Нина Семеновна взмахнула белым рукавом, похожим на ангельское крыло, показывая вверх… Куда? За проволоку зоны? За больницу? За ограду вольного поселка? За море? За горы? За границу? За рубеж земли и неба?..

— Нет, — сказал я неслышным голосом, холодея от внутреннего своего опустошения. — Разве из человеческих трагедий выход только религиозный? — Фразы ворочались в мозгу, причиняя боль клеткам мозга. Я думал, что я давно забыл такие слова. И вот вновь явились слова — и главное, повинуясь моей собственной воле. Это было похоже на чудо. Я повторил еще раз, как бы читая написанное или напечатанное в книжке: — Разве из человеческих трагедий выход только религиозный?

— Только, только. Идите.

Я вышел, положив Евангелие в карман, думая почему-то не о коринфянах, и не об апостоле Павле, и не о чуде человеческой памяти, необъяснимом чуде, только что случившемся, а совсем о другом. И, представив себе это «другое», я понял, что я вновь вернулся в лагерный мир, в привычный лагерный мир, возможность «религиозного выхода» была слишком случайной и слишком неземной. Положив Евангелие в карман, я думал только об одном: дадут ли мне сегодня ужин.

Теплые пальцы Ольги Томасовны взяли меня за локоть. Темные глаза ее смеялись.

— Идите, идите, — сказала Ольга Томасовна, подвигая меня к выходной двери. — Вы еще не обращенный. Таким ужин у нас не дают.

На следующий день я вернул Евангелие Нине Семеновне, и она резким движением запрятала книжку в стол.
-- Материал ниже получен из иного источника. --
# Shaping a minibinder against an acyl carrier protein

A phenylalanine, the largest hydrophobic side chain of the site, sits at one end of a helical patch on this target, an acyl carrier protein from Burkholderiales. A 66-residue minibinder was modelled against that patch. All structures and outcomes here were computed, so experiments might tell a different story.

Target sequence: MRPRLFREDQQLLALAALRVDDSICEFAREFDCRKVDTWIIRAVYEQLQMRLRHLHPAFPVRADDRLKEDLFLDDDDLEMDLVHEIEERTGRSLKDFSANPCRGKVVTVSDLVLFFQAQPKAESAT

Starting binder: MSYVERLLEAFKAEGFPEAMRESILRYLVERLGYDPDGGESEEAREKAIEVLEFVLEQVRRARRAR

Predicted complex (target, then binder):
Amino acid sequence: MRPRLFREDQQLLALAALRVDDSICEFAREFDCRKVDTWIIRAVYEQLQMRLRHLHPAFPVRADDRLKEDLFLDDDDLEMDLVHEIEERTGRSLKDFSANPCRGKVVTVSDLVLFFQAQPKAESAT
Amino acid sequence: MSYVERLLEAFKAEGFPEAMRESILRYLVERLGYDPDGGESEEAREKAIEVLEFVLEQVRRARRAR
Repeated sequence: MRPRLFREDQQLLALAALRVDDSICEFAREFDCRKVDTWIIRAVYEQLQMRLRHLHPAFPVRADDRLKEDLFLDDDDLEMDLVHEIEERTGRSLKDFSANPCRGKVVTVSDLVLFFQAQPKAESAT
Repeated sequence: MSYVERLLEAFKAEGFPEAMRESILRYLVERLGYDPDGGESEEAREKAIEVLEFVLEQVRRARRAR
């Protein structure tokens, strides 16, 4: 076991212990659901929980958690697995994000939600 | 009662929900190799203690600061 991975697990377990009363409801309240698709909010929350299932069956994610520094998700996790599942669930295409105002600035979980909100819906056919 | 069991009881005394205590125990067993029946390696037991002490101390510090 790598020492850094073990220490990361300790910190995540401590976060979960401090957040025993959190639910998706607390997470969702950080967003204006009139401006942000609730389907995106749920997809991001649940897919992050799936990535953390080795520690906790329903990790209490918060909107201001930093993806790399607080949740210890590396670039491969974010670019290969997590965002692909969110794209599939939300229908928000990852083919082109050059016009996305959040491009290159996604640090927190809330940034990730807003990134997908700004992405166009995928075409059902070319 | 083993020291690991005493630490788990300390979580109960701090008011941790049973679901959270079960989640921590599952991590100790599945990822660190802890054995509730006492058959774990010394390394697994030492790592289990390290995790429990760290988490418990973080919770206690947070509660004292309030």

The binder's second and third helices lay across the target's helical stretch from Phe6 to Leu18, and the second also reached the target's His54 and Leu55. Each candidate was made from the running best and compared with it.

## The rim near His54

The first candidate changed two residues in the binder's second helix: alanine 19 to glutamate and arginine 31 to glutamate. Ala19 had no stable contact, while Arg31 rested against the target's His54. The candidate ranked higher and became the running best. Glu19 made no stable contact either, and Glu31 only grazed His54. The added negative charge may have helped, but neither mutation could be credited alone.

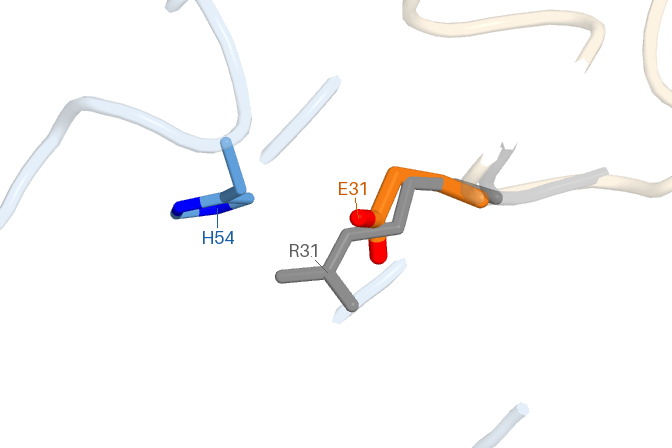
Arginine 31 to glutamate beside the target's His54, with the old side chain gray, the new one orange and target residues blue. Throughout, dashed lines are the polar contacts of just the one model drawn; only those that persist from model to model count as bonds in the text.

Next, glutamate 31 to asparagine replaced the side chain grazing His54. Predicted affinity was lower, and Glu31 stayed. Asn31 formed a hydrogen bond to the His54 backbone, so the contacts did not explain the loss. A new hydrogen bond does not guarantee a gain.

— Ваша практика кончается завтра. Давайте, я подпишу вашу карточку, вашу зачетку. И вот вам подарок — стетоскоп.

1963

Лучшая похвала

Жила-была красавица. Марья Михайловна Добролюбова. Блок о ней писал в дневнике: главари революции слушали ее беспрекословно, будь она иначе и не погибни, — ход русской революции мог бы быть иной. Будь она иначе!

Каждое русское поколение — да и не только русское выводит в жизнь одинаковое число гигантов и ничтожеств. Гениев, талантов. Времени надлежит — дать герою, таланту дорогу — или убить случайностью, или удушить похвалой и тюрьмой.
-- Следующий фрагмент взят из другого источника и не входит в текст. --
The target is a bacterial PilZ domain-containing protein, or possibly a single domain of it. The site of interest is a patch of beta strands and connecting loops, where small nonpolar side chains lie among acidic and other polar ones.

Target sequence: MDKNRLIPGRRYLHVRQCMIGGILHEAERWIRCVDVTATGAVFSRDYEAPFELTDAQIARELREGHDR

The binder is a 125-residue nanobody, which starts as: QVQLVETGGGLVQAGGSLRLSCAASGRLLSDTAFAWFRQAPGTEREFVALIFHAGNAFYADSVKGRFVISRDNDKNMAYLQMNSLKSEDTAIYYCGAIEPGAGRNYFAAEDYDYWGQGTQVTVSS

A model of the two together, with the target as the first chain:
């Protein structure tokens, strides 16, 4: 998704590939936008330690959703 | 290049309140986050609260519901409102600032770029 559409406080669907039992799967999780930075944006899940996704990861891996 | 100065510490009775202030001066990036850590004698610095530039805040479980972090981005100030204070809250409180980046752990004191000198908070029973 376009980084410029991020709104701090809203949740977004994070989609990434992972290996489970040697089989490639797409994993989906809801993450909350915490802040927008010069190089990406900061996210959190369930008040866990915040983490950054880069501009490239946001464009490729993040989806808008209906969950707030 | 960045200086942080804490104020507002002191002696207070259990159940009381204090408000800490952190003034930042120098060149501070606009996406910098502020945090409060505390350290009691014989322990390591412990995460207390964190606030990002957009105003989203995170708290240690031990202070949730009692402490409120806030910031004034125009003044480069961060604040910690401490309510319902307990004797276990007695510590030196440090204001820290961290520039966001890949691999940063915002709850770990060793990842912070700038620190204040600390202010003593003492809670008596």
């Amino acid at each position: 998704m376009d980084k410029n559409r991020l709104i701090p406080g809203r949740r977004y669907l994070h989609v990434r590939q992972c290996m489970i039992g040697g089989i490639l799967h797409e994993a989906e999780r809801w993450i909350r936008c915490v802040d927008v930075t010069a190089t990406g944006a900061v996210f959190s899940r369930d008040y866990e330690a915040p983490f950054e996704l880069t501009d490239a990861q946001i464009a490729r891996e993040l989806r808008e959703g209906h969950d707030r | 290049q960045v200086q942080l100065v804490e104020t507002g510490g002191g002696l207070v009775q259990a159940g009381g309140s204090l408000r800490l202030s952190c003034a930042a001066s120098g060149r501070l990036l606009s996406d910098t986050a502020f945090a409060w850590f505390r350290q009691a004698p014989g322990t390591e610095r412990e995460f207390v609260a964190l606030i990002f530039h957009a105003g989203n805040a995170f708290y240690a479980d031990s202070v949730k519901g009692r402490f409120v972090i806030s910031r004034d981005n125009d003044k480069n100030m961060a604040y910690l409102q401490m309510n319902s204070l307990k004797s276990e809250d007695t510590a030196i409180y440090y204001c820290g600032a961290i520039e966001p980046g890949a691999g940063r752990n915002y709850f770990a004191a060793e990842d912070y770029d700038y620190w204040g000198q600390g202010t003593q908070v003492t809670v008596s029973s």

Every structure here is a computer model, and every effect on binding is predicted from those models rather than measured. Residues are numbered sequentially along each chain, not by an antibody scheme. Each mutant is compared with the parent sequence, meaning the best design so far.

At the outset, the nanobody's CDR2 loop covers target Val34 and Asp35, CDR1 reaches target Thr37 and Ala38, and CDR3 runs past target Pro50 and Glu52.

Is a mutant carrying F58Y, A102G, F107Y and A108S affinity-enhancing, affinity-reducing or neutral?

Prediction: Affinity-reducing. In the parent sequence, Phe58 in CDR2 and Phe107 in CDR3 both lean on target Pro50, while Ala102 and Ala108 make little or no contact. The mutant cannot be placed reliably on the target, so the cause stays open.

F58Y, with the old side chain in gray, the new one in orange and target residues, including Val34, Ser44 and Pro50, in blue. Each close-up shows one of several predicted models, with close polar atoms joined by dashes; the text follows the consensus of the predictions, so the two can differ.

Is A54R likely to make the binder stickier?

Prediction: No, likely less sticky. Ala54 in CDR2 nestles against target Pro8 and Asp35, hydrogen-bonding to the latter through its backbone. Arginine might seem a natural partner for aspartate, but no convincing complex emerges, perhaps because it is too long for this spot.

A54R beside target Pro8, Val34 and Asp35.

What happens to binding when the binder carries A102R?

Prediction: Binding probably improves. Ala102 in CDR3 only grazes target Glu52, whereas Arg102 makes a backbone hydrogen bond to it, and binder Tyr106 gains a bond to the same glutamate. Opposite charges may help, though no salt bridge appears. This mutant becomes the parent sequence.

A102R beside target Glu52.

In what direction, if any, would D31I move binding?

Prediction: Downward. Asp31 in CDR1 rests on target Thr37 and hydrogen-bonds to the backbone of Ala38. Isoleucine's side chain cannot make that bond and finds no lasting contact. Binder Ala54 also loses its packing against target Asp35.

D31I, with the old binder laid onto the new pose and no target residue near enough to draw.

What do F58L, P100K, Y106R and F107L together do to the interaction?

Разве Маша Добролюбова меньше, чем Софья Перовская? Но имя Софьи Перовской на фонарных дощечках улиц, а Мария Добролюбова забыта.

Даже брат ее меньше забыт — поэт и сектант Александр Добролюбов.

Красавица, воспитанница Смольного института, Маша Добролюбова хорошо понимала свое место в жизни. Жертвенность, воля к жизни и смерти была у нее очень велика.

Девушкой работает она «на голоде». Сестрой милосердия на русско-японской войне.

Все эти пробы нравственно и физически только увеличивают требовательность к самой себе.

Между двумя революциями Маша Добролюбова сближается с эсерами. Она не пойдет «в пропаганду». Малые дела не по характеру молодой женщины, испытанной уже в жизненных бурях.